Check out our latest analysis for Jumbo
How Much Debt Does Jumbo Carry?
As you can see below, at the end of December 2018, Jumbo had €199.2m of debt, up from €144.8m a year ago. Click the image for more detail. But it also has €590.8m in cash to offset that, meaning it has €391.6m net cash.
How Healthy Is Jumbo's Balance Sheet?
According to the last reported balance sheet, Jumbo had liabilities of €171.1m due within 12 months, and liabilities of €229.2m due beyond 12 months. Offsetting this, it had €590.8m in cash and €89.8m in receivables that were due within 12 months. So it actually has €280.3m more liquid assets than total liabilities.
This short term liquidity is a sign that Jumbo could probably pay off its debt with ease, as its balance sheet is far from stretched. Simply put, the fact that Jumbo has more cash than debt is arguably a good indication that it can manage its debt safely.
Also good is that Jumbo grew its EBIT at 11% over the last year, further increasing its ability to manage debt. There's no doubt that we learn most about debt from the balance sheet. But it is future earnings, more than anything, that will determine Jumbo's ability to maintain a healthy balance sheet going forward. So if you want to see what the professionals think, you might find this free report on analyst profit forecasts to be interesting.

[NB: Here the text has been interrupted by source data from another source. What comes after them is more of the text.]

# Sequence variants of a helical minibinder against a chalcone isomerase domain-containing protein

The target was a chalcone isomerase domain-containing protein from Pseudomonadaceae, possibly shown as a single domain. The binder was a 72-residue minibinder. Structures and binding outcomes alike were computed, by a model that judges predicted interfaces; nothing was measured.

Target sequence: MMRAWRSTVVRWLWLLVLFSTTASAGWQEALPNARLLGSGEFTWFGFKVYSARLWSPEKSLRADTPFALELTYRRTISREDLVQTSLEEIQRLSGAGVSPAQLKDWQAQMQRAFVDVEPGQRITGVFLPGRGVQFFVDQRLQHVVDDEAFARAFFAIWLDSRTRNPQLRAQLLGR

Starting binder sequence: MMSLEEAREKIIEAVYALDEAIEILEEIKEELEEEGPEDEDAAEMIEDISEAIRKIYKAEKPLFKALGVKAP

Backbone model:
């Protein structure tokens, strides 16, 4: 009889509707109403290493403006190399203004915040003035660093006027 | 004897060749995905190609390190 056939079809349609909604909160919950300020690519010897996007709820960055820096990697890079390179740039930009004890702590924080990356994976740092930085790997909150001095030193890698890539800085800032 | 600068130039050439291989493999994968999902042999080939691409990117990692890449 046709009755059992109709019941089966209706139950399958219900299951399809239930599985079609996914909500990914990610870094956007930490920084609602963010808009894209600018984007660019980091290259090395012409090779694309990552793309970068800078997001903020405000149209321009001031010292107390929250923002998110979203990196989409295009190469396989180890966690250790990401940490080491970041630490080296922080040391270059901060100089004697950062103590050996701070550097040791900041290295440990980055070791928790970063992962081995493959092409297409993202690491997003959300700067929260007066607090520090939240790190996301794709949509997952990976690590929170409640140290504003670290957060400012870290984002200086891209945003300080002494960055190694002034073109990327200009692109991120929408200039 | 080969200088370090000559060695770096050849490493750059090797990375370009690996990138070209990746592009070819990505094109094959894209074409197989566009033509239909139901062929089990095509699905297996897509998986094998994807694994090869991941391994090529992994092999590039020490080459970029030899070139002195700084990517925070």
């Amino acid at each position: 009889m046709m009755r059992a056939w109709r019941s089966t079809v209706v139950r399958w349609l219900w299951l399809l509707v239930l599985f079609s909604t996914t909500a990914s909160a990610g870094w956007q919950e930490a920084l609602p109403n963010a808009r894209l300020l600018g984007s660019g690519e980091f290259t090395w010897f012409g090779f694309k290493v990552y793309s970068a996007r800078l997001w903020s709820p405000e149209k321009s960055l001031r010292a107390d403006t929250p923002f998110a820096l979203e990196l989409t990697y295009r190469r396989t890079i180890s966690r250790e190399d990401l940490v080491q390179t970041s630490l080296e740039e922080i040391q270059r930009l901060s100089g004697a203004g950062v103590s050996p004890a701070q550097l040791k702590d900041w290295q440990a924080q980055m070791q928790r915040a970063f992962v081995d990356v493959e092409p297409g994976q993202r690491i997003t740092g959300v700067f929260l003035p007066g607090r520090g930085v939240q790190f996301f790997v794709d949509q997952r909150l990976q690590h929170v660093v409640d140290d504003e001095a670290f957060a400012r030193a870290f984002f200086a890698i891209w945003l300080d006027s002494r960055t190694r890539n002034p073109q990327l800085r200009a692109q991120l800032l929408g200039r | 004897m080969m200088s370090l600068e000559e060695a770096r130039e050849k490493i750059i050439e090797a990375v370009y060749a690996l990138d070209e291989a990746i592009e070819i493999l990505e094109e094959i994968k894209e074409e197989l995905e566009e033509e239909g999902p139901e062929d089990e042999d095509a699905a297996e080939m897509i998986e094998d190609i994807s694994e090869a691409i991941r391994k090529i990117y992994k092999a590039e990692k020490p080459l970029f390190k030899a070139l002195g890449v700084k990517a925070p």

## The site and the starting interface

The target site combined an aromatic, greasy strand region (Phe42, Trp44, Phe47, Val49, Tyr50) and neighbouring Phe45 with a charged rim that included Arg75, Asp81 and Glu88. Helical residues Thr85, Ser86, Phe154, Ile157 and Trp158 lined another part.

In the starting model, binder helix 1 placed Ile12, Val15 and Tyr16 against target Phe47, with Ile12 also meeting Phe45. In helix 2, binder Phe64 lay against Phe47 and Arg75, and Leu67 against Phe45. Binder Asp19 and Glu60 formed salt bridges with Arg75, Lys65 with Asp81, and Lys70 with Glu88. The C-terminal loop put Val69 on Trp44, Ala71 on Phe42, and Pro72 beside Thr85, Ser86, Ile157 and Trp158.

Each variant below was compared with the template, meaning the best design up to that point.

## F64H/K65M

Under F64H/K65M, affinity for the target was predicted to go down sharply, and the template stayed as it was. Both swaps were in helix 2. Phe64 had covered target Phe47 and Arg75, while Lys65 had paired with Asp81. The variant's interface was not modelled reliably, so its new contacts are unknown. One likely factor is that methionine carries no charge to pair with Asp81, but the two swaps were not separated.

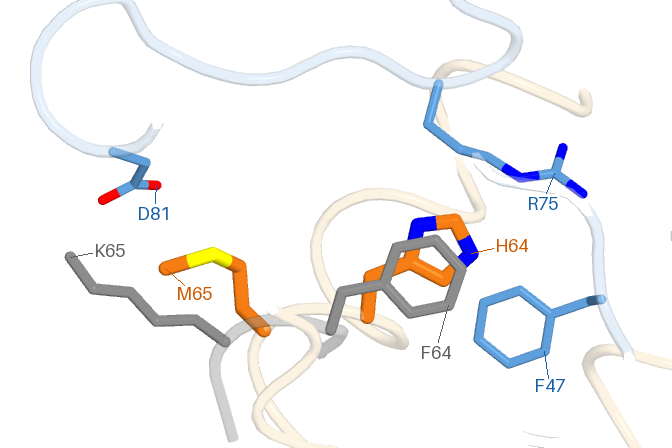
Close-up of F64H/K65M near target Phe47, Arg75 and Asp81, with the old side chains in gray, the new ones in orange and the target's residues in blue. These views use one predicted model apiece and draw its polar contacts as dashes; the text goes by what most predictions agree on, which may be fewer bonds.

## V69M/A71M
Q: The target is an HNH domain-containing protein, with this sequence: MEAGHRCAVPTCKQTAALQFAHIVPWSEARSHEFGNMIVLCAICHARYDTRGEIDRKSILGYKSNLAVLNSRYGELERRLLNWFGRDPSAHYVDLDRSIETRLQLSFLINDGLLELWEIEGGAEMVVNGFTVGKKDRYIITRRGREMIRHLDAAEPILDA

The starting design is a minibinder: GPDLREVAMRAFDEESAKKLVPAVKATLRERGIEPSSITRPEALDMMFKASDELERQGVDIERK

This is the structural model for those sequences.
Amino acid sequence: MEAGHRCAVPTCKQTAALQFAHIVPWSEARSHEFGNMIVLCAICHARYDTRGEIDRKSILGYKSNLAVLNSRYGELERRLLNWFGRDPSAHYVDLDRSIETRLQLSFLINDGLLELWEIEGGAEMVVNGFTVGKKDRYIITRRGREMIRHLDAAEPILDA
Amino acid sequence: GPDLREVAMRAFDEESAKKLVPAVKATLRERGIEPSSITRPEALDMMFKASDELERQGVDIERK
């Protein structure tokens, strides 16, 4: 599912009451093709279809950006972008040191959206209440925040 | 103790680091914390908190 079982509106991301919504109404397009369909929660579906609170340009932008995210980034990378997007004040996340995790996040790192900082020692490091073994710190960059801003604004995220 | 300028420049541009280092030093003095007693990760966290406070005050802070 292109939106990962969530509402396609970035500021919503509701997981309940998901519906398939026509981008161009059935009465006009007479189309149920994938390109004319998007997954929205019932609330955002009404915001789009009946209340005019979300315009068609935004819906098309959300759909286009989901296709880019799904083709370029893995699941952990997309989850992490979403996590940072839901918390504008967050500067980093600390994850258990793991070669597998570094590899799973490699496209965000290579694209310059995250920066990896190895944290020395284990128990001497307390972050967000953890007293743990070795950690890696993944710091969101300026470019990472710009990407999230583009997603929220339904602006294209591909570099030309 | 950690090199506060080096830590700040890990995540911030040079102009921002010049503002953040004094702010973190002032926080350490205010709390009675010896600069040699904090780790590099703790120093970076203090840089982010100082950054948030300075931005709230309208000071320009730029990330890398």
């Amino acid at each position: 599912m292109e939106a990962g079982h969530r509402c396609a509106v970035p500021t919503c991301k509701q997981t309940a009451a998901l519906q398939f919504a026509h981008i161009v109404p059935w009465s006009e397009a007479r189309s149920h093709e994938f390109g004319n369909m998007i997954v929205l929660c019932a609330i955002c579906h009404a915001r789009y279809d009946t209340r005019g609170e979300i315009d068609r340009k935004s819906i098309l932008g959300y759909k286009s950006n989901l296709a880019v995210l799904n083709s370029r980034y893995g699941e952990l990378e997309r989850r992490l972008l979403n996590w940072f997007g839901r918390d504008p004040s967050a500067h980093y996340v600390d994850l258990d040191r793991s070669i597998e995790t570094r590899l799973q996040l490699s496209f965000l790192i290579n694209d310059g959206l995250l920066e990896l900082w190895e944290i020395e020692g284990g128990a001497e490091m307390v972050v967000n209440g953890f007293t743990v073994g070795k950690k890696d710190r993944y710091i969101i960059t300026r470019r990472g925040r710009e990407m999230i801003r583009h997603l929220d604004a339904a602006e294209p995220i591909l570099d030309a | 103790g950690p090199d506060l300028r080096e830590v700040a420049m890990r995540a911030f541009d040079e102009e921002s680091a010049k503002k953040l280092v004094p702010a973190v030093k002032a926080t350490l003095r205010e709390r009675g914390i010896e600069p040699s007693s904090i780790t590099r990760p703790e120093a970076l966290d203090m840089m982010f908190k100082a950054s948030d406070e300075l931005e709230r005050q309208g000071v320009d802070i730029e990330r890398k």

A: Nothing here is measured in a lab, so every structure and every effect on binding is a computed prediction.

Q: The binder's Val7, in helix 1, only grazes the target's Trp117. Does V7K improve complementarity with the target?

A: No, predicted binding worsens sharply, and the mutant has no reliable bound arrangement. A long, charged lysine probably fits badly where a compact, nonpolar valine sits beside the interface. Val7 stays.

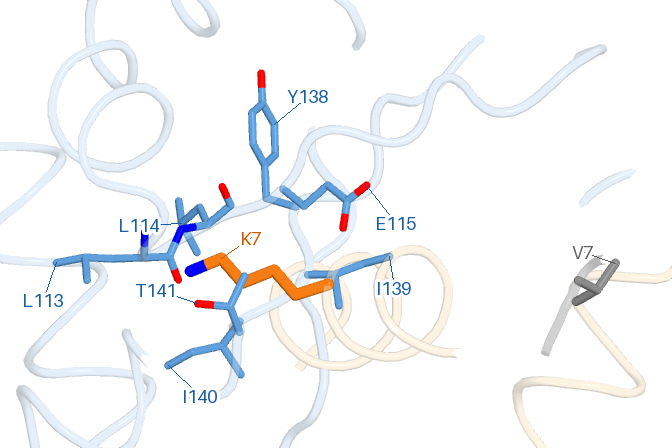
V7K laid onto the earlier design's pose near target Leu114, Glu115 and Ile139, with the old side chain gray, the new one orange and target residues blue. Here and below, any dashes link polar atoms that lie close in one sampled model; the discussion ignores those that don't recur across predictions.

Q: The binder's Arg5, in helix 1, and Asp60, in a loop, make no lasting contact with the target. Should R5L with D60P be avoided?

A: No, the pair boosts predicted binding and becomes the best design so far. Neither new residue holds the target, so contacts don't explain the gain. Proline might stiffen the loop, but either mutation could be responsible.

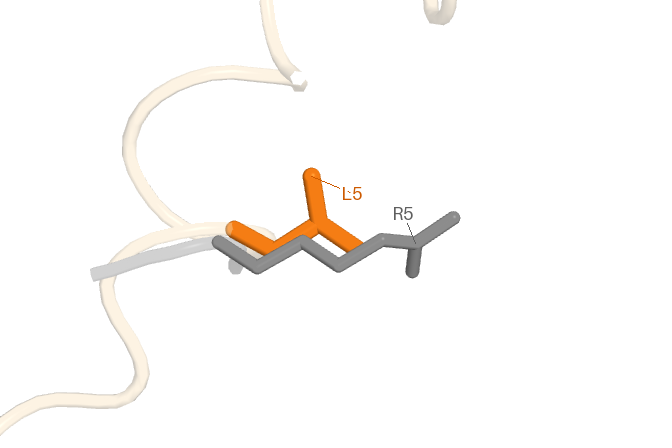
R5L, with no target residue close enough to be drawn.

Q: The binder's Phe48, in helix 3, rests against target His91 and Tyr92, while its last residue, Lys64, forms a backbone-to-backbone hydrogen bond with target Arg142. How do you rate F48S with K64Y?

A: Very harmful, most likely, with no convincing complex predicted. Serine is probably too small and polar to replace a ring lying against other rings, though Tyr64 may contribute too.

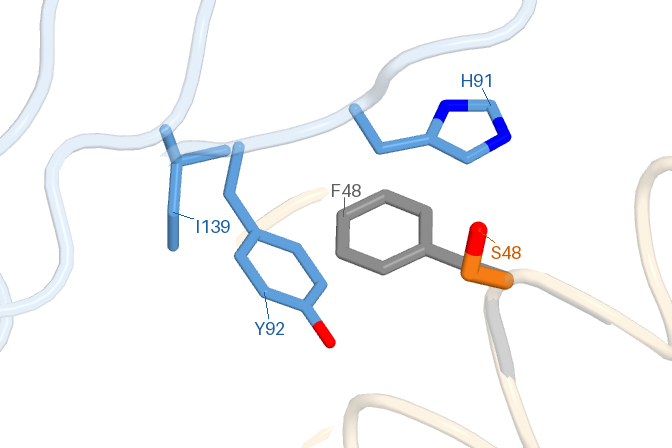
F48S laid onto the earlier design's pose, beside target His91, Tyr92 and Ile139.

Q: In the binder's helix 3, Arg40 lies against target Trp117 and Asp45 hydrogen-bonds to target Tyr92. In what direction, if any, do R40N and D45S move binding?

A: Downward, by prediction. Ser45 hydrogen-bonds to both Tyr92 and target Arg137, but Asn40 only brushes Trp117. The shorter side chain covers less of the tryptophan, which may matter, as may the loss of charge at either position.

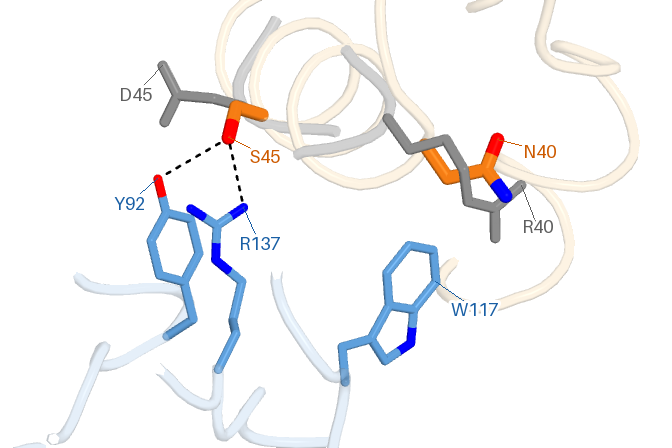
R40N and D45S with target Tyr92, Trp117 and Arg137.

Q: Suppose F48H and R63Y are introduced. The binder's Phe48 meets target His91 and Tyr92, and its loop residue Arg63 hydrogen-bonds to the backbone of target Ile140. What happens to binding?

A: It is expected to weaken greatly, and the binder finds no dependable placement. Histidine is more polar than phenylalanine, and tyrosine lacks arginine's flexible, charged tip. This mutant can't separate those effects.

Finally, while the tax-man may adore accounting profits, lenders only accept cold hard cash. While Jumbo has net cash on its balance sheet, it's still worth taking a look at its ability to convert earnings before interest and tax (EBIT) to free cash flow, to help us understand how quickly it is building (or eroding) that cash balance. During the last three years, Jumbo produced sturdy free cash flow equating to 50% of its EBIT, about what we'd expect. This free cash flow puts the company in a good position to pay down debt, when appropriate.